Sunday, February 25, 2007
Rosemary's Baby
[I stayed up late one night, I was probably about ten, I knew I had happened onto something wonderful, it scared me in a much deeper way than other movies, it was great!]
Rosemary's Baby (1968) is Polish director Roman Polanski's first American feature film and his second, scary horror film - following his first disturbing film in English titled Repulsion (1965) - about a mentally-unstable, sexually-terrified woman (Catherine Deneuve) left alone in her apartment.

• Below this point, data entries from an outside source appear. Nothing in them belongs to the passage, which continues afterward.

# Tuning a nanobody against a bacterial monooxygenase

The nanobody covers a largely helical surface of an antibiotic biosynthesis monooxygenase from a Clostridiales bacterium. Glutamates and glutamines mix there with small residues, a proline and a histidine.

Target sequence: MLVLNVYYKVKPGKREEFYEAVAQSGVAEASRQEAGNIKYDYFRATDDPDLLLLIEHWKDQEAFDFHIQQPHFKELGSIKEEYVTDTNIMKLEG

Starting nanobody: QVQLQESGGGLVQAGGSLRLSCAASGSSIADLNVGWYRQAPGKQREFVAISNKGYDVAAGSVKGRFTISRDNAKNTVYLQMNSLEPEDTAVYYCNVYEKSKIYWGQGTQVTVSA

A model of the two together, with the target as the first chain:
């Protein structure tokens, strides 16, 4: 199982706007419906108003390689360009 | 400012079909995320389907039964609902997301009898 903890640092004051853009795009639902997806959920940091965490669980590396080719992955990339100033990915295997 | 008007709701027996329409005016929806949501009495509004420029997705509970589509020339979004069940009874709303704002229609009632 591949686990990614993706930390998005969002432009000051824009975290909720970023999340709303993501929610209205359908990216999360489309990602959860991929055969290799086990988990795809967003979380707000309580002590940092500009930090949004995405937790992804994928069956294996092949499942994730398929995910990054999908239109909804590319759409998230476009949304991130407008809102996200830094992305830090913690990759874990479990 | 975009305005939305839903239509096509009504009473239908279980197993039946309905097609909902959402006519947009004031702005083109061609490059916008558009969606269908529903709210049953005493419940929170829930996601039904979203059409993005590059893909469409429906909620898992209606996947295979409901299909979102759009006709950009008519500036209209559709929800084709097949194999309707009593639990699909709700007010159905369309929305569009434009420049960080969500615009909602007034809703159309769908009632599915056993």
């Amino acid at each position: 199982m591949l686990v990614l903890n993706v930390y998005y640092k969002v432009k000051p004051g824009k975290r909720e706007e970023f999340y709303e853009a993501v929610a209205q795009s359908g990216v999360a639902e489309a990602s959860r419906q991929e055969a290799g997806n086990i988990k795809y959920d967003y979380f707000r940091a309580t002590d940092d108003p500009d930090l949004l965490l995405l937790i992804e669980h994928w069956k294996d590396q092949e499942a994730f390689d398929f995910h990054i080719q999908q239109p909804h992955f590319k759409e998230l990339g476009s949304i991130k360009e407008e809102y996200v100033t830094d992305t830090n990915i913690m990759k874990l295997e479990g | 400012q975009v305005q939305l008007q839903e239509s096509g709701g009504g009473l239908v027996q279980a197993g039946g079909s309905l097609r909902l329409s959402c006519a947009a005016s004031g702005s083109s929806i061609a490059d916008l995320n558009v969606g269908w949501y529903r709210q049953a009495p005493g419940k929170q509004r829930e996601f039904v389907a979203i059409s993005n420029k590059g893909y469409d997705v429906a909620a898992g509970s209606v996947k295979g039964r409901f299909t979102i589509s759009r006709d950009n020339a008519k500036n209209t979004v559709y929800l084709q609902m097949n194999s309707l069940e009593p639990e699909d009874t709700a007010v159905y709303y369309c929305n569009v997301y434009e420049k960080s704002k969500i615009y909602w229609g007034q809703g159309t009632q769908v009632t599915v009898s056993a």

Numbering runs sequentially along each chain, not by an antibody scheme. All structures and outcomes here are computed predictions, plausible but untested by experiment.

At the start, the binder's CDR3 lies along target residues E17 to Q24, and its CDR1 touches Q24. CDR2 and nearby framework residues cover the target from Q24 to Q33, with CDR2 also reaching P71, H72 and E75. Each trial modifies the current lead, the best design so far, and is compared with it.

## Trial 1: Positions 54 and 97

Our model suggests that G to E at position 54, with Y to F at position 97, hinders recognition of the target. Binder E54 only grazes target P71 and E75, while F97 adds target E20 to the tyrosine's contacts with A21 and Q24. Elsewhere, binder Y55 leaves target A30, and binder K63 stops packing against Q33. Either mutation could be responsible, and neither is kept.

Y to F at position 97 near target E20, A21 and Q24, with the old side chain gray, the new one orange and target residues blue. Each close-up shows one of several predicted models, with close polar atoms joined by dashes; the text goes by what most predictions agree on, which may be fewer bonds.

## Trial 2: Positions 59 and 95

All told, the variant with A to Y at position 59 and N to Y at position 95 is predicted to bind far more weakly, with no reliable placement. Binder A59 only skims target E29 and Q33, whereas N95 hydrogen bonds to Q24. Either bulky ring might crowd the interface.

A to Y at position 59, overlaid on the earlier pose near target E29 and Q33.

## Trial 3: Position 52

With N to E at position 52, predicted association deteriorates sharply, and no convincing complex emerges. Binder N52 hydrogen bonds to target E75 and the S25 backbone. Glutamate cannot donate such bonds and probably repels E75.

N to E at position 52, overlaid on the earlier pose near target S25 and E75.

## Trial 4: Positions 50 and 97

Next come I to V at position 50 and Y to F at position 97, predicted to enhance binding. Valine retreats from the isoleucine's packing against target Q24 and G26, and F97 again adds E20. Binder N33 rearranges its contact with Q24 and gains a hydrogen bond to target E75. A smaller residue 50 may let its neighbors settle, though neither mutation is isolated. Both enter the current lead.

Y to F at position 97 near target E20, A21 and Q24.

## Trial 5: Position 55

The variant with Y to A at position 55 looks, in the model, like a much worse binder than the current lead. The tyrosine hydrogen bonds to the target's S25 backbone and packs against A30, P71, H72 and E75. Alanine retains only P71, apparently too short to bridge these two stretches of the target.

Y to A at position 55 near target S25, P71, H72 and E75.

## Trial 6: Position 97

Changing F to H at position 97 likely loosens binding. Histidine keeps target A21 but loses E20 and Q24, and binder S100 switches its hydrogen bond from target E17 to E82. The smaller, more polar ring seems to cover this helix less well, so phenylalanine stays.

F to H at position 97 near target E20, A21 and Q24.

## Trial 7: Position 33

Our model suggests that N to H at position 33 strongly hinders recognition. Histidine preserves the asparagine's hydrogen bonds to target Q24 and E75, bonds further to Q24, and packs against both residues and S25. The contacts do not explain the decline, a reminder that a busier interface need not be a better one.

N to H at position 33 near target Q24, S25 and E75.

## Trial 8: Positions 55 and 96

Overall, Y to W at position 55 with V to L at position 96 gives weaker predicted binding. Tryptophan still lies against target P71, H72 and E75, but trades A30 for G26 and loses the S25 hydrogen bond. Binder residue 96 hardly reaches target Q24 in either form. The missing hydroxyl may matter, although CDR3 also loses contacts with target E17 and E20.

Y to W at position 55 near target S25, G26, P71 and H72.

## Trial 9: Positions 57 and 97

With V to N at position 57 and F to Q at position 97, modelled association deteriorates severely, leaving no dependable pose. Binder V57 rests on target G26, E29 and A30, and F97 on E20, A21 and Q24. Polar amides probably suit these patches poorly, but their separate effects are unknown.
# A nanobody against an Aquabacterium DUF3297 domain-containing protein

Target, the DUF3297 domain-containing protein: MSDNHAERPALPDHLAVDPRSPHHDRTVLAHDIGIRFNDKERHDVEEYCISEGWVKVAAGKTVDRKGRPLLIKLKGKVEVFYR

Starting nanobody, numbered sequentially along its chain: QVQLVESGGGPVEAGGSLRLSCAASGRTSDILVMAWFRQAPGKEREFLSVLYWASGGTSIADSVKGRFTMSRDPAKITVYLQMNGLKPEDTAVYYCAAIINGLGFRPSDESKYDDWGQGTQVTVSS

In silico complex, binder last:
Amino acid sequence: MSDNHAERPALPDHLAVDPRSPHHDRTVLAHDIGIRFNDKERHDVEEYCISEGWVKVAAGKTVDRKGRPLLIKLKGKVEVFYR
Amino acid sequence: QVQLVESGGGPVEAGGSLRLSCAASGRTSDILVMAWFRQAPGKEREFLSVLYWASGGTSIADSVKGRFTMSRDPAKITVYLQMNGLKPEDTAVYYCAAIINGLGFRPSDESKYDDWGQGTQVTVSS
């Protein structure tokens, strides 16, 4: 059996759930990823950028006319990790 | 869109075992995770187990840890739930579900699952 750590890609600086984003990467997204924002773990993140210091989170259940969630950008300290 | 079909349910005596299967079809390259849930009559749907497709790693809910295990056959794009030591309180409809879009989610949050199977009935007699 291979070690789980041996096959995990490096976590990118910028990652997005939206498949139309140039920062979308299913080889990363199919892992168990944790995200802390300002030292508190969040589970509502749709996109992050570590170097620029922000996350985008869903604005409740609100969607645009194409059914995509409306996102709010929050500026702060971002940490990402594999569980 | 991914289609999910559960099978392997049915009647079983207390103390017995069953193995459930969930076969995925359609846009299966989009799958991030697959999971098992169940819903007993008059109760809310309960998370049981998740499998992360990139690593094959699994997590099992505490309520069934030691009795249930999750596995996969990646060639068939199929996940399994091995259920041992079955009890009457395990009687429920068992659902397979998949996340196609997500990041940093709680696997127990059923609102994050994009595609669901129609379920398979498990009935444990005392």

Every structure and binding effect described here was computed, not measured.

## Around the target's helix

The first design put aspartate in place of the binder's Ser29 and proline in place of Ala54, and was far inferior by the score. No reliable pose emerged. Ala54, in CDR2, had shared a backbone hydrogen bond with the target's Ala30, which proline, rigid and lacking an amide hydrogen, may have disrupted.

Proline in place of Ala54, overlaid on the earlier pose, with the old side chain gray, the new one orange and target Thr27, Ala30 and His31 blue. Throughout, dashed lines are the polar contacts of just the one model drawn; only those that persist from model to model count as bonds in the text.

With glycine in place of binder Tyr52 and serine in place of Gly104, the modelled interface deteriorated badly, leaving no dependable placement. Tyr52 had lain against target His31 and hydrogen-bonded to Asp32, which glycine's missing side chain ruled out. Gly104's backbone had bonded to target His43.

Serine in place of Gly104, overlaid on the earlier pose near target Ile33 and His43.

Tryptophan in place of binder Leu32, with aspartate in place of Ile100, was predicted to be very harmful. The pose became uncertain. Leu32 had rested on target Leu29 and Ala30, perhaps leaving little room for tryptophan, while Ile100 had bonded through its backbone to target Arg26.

Three Polanski films served as a trilogy (of sorts) about the horrors of apartment-dwelling: Repulsion (1965), Rosemary's Baby (1968), and The Tenant (1976).
Polanski served as the scriptwriter and based the darkly atmospheric film upon Ira Levin's best-selling novel of the same name. [Levin also wrote another horror tale about voyeurism in a Manhattan apartment building that inspired the film Sliver (1993), starring Sharon Stone, and he wrote a terrifying sequel to the original film titled Son of Rosemary (1997), but it has not been made into a film yet.] The film was produced by Paramount Studios and veteran, low-budget horror film maker William Castle, best known for gimmicky, cheesy films such as Mr. Sardonicus (1961), Homicidal (1961), House on Haunted Hill (1958), Macabre (1958), and The Tingler (1959).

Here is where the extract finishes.